*** Information provided

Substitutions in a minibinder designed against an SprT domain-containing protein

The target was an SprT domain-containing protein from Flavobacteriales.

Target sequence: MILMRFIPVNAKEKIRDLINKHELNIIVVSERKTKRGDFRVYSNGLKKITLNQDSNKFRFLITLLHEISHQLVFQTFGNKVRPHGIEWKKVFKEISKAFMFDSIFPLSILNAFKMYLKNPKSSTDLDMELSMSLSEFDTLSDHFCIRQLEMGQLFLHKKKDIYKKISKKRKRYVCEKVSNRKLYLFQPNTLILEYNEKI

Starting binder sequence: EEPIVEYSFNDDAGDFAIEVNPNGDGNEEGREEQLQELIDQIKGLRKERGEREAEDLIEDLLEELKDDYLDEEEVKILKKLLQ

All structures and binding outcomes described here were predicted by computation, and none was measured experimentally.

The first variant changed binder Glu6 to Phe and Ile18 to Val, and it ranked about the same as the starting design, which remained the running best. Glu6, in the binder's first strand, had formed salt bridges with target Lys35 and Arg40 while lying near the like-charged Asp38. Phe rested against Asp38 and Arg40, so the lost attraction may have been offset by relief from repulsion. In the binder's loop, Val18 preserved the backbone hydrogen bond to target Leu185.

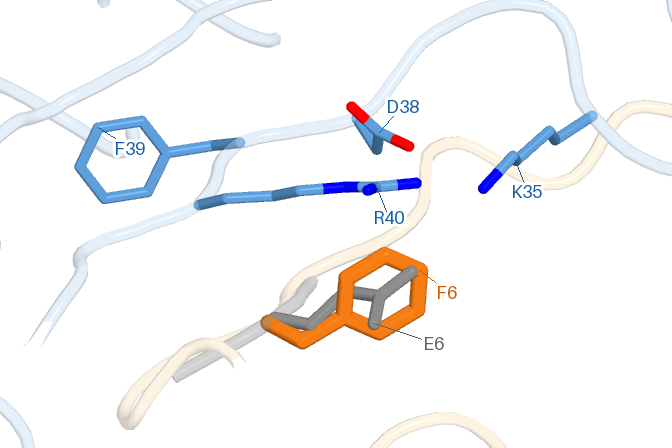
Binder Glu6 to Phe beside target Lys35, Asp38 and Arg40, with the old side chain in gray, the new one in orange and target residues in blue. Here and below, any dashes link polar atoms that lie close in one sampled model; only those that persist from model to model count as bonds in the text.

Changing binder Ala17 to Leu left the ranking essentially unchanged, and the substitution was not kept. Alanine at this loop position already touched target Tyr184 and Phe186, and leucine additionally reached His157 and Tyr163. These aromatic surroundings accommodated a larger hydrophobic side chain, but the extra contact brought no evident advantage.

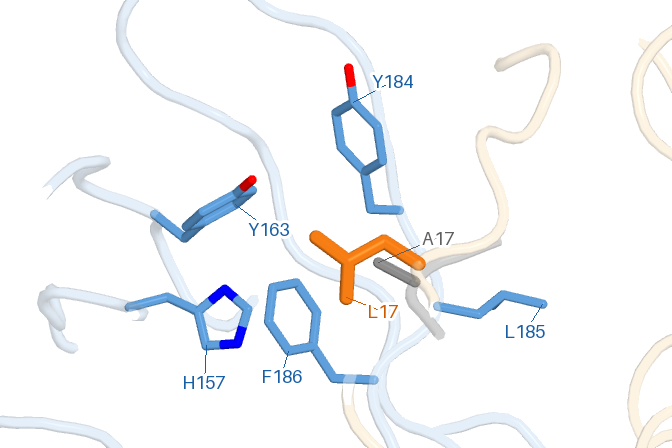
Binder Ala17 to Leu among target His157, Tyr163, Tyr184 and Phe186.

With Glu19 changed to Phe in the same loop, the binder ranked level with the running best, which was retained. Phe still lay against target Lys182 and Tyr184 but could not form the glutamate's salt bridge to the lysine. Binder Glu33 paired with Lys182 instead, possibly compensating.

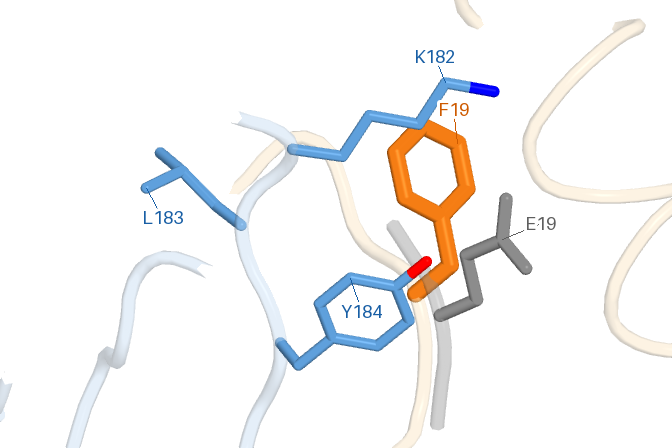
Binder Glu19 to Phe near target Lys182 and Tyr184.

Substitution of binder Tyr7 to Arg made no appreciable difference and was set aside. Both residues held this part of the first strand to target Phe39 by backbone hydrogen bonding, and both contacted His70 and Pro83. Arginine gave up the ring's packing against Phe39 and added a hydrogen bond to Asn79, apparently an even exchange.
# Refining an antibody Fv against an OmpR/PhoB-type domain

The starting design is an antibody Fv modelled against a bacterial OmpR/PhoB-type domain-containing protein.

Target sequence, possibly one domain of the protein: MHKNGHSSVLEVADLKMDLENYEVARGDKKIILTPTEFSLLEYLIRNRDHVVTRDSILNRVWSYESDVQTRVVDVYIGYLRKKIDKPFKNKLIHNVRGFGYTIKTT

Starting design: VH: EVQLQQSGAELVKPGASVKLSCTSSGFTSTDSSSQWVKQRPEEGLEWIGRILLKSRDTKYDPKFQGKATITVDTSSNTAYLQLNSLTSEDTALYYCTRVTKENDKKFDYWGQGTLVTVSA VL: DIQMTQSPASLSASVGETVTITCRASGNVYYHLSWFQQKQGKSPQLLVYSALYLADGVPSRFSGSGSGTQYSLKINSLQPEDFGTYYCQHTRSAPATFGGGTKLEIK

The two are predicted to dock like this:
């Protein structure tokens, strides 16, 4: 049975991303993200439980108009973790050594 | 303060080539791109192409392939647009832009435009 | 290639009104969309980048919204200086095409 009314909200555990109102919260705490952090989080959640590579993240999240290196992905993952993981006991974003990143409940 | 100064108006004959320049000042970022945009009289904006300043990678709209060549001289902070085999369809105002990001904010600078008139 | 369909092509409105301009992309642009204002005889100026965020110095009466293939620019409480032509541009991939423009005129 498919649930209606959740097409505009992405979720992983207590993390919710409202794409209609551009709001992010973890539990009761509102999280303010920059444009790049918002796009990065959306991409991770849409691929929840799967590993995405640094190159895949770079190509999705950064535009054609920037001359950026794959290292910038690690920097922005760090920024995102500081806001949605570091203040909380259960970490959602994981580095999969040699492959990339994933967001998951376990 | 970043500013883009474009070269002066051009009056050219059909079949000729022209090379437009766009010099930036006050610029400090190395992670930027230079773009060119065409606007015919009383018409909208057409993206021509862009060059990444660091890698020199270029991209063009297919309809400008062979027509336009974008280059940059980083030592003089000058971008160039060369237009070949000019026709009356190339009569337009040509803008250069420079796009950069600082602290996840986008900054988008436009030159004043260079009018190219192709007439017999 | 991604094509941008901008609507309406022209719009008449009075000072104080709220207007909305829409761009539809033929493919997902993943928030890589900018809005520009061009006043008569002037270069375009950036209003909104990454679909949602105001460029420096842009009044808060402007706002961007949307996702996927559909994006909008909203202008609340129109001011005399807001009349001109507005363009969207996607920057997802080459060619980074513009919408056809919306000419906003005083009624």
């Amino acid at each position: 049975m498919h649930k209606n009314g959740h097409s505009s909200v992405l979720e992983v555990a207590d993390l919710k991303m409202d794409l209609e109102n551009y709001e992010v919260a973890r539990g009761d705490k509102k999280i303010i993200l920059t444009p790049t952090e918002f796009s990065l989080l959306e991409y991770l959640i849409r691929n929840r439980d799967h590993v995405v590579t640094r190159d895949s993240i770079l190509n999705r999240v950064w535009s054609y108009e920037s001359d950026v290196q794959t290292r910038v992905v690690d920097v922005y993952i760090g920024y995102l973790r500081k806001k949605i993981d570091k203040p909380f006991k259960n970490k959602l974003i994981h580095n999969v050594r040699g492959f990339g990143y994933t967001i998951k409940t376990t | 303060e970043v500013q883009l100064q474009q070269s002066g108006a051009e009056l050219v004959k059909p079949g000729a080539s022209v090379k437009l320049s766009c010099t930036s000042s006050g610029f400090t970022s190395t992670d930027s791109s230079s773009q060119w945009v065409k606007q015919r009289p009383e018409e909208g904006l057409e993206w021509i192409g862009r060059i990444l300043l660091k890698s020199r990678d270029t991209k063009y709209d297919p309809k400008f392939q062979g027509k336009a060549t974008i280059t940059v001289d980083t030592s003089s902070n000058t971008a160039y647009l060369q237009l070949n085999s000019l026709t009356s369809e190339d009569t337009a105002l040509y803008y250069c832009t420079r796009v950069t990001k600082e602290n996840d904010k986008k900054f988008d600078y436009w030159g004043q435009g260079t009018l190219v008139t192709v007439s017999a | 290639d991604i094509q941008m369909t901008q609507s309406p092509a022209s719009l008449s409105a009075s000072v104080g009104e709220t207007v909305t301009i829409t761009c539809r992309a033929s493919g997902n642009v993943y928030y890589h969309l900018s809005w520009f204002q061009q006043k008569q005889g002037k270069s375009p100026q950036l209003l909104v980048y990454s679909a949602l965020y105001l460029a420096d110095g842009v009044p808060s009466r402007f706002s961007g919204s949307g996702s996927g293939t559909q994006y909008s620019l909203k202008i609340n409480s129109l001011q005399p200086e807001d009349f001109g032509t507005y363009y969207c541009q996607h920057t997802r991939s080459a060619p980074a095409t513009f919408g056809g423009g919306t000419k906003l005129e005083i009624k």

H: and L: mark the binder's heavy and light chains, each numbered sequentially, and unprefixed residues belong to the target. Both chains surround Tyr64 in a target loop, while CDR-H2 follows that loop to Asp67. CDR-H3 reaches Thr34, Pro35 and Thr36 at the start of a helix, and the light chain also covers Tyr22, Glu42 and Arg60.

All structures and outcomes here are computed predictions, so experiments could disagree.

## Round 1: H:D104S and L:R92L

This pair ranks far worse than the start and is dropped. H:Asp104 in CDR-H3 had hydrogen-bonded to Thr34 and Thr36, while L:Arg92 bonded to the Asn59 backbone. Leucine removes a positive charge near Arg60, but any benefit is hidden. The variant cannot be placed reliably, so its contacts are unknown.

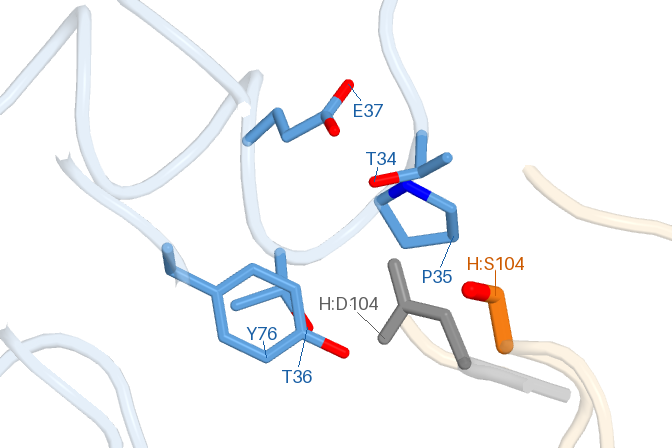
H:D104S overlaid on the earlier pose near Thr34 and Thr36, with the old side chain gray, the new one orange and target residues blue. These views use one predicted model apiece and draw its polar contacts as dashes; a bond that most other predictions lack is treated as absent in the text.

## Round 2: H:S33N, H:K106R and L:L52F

******

■ **What to work on**
Which of the lines above include the word "SprT"? List those lines.

■ **Exercise result**
Substitutions in a minibinder designed against an SprT domain-containing protein
The target was an SprT domain-containing protein from Flavobacteriales.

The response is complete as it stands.